Loss of entropy and solvation energy in proteins

Question

I am reading a chapter on protein stability. One section outlines the role of salt bridges or ion pairs in the stability of a protein. The excerpt goes as follows (italization added for emphasis):

The association of two ionic protein groups of opposite charge (e.g., Lys and Asp) is known as an ion pair or a salt bridge. About 75% of the charged residues in proteins are members of ion pairs that are located mostly on the protein surface (Fig. 6-36). Despite the strong electrostatic attraction between the oppositely charged members of an ion pair, these interactions contribute little to the stability of a native protein. This is because the free energy of an ion pair's charge—charge interactions usually fails to compensate for the loss of entropy of the side chains and the loss of solvation free energy when the charged groups form an ion pair. This accounts for the observation that ion pairs are poorly conserved among homologous proteins.

My question is, how does this look visually? I can read it but I am not able to completely understand the physical representation of the ion pair vs loss of entropy and solvation free energy.

Answer 1

[OP] I am not able to completely understand the physical representation of the ion pair vs loss of entropy and solvation free energy

In an ion pair, two amino acid side chains are in proximity. This means they have limited range of motion compared to side chains on the surface of the protein that interact exclusivly with solvent. It also means they are less solvated. If a salt bridge is observed, it means that the Gibbs energy of formation is negative. This could be some combination of entropy and enthalpy contributions.

[textbook] This accounts for the observation that ion pairs are poorly conserved among homologous proteins.

When a specific interaction is crucial for the native structure or the function of the protein, you would expect the responsible amino acids to be found in a set of homologous proteins, i.e. they would be conserved. Here, these structures form but are not crucial, so there is no evolutionary pressure to conserve the ion pairs in the same locations.

[textbook] these interactions contribute little to the stability of a native protein. This is because the free energy of an ion pair's charge—charge interactions usually fails to compensate for the loss of entropy of the side chains and the loss of solvation free energy when the charged groups form an ion pair.

The second sentence is a bit inaccurate. Instead of saying "fails to compensate", it would be better to say "barely compensates". A broader view is offered e.g. in this publication.

My question is, how does this look visually?
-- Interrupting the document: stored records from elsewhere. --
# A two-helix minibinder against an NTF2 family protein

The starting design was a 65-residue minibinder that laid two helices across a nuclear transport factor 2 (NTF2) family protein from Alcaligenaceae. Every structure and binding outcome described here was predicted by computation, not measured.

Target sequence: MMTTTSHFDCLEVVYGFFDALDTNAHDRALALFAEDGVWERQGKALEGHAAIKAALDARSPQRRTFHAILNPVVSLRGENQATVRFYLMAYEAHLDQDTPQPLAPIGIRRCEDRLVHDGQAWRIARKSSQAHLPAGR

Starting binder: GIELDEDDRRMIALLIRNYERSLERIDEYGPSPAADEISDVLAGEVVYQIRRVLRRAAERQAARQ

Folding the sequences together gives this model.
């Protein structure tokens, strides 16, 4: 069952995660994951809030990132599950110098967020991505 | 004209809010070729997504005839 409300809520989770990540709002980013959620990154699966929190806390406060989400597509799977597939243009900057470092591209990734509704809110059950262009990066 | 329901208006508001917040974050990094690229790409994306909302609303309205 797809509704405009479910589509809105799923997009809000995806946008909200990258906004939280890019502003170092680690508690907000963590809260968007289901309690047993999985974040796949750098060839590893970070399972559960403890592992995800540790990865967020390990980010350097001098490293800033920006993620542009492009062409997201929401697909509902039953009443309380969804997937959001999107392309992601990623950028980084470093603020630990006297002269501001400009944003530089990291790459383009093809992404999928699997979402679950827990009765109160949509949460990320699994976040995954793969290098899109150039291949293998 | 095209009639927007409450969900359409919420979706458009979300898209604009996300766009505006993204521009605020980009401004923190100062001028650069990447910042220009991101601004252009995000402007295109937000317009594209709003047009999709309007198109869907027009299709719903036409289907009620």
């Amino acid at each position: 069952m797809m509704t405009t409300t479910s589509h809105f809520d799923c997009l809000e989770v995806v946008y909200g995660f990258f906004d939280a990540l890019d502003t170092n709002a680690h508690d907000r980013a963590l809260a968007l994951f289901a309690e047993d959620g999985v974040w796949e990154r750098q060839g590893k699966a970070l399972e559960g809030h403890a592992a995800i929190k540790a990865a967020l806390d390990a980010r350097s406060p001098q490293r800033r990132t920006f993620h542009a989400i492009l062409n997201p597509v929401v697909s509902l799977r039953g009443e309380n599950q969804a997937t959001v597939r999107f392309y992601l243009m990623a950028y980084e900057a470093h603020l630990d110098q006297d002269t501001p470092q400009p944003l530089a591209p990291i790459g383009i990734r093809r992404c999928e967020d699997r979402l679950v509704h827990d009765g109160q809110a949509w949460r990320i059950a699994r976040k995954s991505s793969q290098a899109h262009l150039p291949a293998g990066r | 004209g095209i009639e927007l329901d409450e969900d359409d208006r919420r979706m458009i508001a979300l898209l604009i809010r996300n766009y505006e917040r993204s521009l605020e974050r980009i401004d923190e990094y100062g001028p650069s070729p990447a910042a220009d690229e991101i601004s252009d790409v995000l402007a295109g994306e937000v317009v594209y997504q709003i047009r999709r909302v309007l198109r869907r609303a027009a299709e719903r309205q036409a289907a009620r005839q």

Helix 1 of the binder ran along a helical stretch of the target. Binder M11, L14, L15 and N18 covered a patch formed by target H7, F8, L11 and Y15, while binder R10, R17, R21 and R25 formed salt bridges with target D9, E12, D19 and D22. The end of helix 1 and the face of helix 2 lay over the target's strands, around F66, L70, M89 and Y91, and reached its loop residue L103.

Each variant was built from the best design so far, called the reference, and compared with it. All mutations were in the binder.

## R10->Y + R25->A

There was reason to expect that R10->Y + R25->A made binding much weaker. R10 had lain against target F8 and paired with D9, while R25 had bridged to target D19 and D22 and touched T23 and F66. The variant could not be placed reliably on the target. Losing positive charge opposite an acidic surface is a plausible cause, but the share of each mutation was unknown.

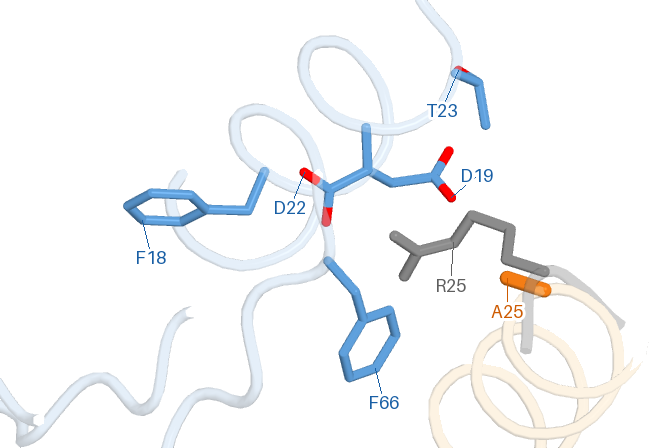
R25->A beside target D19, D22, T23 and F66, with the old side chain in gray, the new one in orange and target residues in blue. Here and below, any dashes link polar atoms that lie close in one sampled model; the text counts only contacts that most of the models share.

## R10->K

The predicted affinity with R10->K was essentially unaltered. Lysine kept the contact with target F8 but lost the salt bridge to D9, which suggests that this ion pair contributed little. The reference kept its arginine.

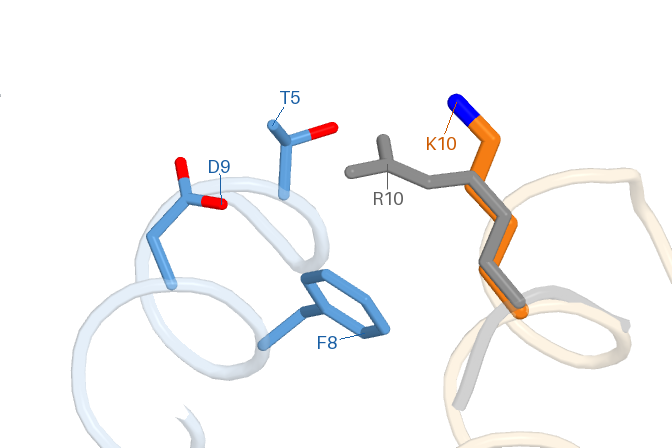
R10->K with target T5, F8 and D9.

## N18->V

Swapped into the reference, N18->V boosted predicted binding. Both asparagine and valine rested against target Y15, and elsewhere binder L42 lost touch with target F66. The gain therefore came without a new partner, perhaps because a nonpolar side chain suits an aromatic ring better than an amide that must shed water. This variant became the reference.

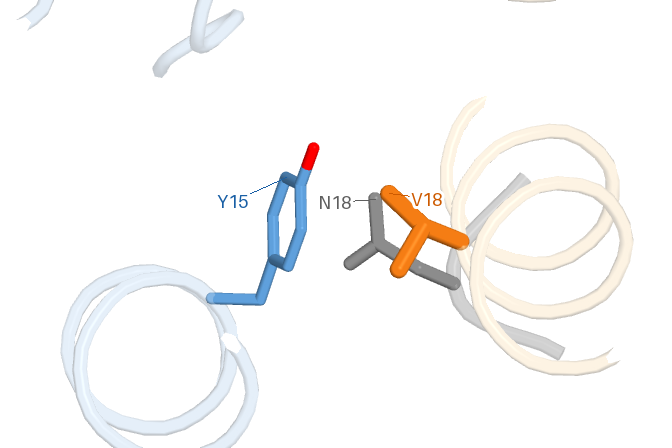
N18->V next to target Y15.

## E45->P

Protein structural data shows a static view, so it does not directly visualize conformational freedom. It also does not show all solvation (just water molecules that are ordered or somewhat ordered). In fact, some of the side chains lacking salt bridges will not be visible in a crystal structure because they themselves are disordered; lysine is a frequent example. To see a static but 3D view of the salt bridges in myoglobin mentioned in the textbook, you can view the interactive 3D figures of this short article in Proteopedia. Some of the amino acid side chains are shown in two orientations because they are disordered.

Answer 2

So they are making a comparison between favorable interactions in the bridged and unbridged form, claiming that these interactions are roughly equal in strength.

For the bridged form, the favorable interaction is just the attraction between a positive ion and a negative ion on different parts of the protein.

For the unbridged form, we no longer have this ion-ion interaction. However, in it's place, these ions can now interact with surrounding solvent molecules, which is also stabilizing. In addition, since the two groups with the ions are no longer linked together, they can move more freely, increasing entropy. This again is favorable energetically.

According to the authors, these effects are roughly equal in magnitude (with the bridged tending to be less favorable, but not impossible), so there isn't a strong preference for the bridged form for proteins with these kinds of charged sites. I would interpret, "poorly conserved" to mean something like 10:90 bridged: unbridged, rather than say 1:999.